(SUPPLIED RECORDS begins)
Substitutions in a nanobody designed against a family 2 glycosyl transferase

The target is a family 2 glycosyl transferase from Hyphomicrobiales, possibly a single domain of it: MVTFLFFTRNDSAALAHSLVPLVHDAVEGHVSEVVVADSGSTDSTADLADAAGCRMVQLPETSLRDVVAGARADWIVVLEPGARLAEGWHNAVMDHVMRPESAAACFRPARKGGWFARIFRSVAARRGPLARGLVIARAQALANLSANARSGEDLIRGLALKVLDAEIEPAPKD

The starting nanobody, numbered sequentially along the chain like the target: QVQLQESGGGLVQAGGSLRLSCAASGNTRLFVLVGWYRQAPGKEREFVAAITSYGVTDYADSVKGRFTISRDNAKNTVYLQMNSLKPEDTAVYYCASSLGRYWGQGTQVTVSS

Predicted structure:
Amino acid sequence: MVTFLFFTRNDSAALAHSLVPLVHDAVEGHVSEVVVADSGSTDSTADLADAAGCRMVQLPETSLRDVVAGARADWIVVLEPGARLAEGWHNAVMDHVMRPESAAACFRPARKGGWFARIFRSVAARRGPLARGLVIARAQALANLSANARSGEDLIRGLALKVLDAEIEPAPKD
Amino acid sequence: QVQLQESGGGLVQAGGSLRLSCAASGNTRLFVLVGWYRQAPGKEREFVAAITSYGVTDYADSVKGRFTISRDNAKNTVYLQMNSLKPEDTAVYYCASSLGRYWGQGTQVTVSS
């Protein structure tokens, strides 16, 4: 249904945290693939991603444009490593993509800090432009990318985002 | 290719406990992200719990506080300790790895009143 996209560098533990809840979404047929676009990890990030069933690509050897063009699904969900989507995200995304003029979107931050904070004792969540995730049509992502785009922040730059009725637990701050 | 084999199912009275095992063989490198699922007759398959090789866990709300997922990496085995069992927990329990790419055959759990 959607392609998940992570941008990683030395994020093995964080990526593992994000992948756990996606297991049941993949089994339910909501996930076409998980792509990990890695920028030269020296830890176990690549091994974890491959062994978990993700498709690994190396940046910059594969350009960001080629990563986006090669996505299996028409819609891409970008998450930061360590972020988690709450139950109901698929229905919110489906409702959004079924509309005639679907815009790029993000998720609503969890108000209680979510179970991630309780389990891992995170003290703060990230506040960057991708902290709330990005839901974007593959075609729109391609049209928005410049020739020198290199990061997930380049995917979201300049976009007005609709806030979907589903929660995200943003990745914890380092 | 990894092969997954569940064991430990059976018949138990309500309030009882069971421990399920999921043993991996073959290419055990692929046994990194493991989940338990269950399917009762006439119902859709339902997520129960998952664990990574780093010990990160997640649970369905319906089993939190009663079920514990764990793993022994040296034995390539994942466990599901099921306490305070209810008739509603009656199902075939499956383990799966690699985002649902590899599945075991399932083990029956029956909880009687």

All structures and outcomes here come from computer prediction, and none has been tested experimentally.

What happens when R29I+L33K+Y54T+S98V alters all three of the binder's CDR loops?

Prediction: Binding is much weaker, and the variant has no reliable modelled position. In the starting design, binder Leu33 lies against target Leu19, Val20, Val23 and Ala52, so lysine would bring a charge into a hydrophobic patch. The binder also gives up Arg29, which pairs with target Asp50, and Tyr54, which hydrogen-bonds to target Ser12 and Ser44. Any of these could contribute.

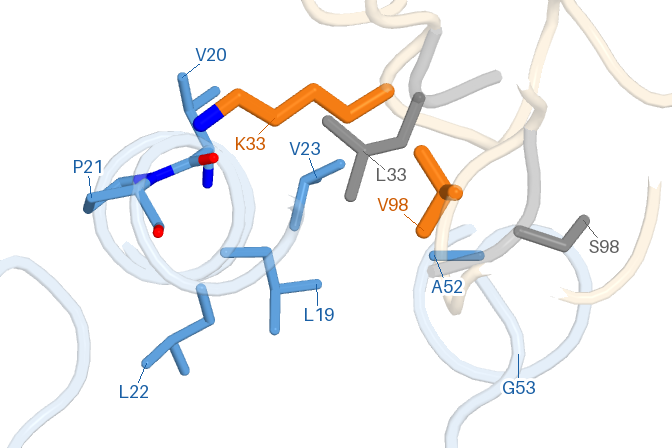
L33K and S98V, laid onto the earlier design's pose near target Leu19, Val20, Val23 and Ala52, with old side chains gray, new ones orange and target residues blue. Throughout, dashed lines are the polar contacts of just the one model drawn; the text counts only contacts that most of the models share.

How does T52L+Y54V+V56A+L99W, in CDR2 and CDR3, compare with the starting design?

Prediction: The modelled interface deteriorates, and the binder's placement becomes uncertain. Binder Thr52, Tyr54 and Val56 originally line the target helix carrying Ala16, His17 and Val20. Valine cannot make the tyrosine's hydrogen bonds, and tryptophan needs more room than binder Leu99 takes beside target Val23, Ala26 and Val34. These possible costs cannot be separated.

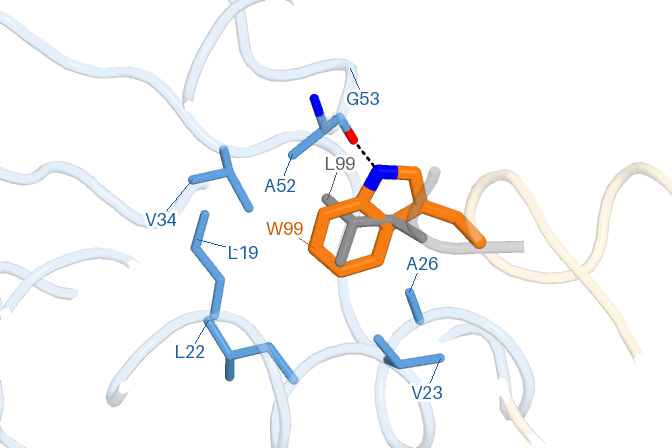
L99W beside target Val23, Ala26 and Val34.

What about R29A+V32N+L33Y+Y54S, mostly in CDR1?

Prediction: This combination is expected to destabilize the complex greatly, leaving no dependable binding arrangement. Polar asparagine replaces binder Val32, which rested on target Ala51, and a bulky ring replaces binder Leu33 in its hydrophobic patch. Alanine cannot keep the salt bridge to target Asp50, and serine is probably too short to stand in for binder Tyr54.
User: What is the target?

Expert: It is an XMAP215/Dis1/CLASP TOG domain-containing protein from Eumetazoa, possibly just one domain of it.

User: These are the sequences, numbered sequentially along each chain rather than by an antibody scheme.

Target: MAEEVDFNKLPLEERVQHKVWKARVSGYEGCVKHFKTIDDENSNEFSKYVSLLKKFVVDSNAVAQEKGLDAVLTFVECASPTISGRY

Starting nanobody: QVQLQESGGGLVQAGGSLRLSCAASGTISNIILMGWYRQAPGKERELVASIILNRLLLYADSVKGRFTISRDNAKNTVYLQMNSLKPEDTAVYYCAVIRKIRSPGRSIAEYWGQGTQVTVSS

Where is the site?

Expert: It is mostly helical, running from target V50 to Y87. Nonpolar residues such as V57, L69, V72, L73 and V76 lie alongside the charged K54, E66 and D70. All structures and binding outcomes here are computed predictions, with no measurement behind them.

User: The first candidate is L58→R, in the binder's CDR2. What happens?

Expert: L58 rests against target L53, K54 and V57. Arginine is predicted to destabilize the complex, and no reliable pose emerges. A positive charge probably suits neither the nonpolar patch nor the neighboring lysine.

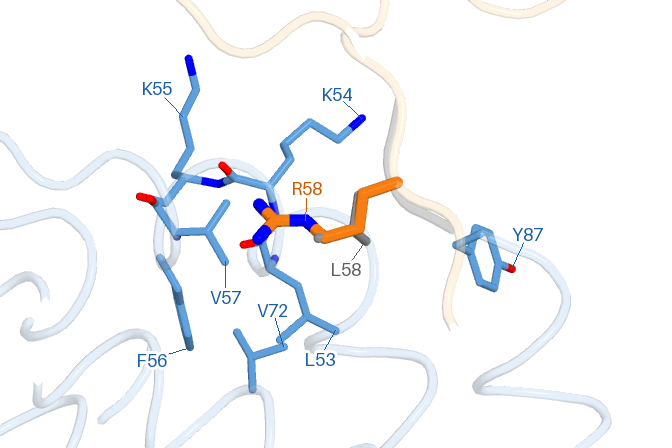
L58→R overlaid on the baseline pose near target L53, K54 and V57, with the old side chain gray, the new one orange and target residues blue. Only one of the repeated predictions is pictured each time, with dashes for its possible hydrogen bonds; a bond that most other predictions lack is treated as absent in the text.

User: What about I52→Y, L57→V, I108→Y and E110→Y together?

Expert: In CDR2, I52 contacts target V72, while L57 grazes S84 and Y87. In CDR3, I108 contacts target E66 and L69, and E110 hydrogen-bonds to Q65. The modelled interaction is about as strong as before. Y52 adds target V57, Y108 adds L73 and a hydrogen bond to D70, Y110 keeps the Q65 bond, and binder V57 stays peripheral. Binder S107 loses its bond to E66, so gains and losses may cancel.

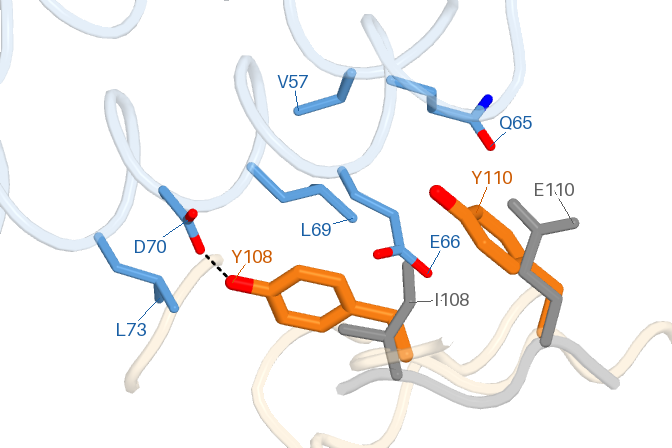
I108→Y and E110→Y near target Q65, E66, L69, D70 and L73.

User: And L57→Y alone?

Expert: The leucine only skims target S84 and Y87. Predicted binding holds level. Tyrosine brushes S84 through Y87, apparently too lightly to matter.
(SUPPLIED RECORDS ends)
▸ WORK ITEM
Retype only the stretch of lines above starting at the one with "L58→R overlaid on" and stopping at the one with "User: What about", exactly as written, with both kept.

▸ SOLVED EXERCISE
L58→R overlaid on the baseline pose near target L53, K54 and V57, with the old side chain gray, the new one orange and target residues blue. Only one of the repeated predictions is pictured each time, with dashes for its possible hydrogen bonds; a bond that most other predictions lack is treated as absent in the text.

User: What about I52→Y, L57→V, I108→Y and E110→Y together?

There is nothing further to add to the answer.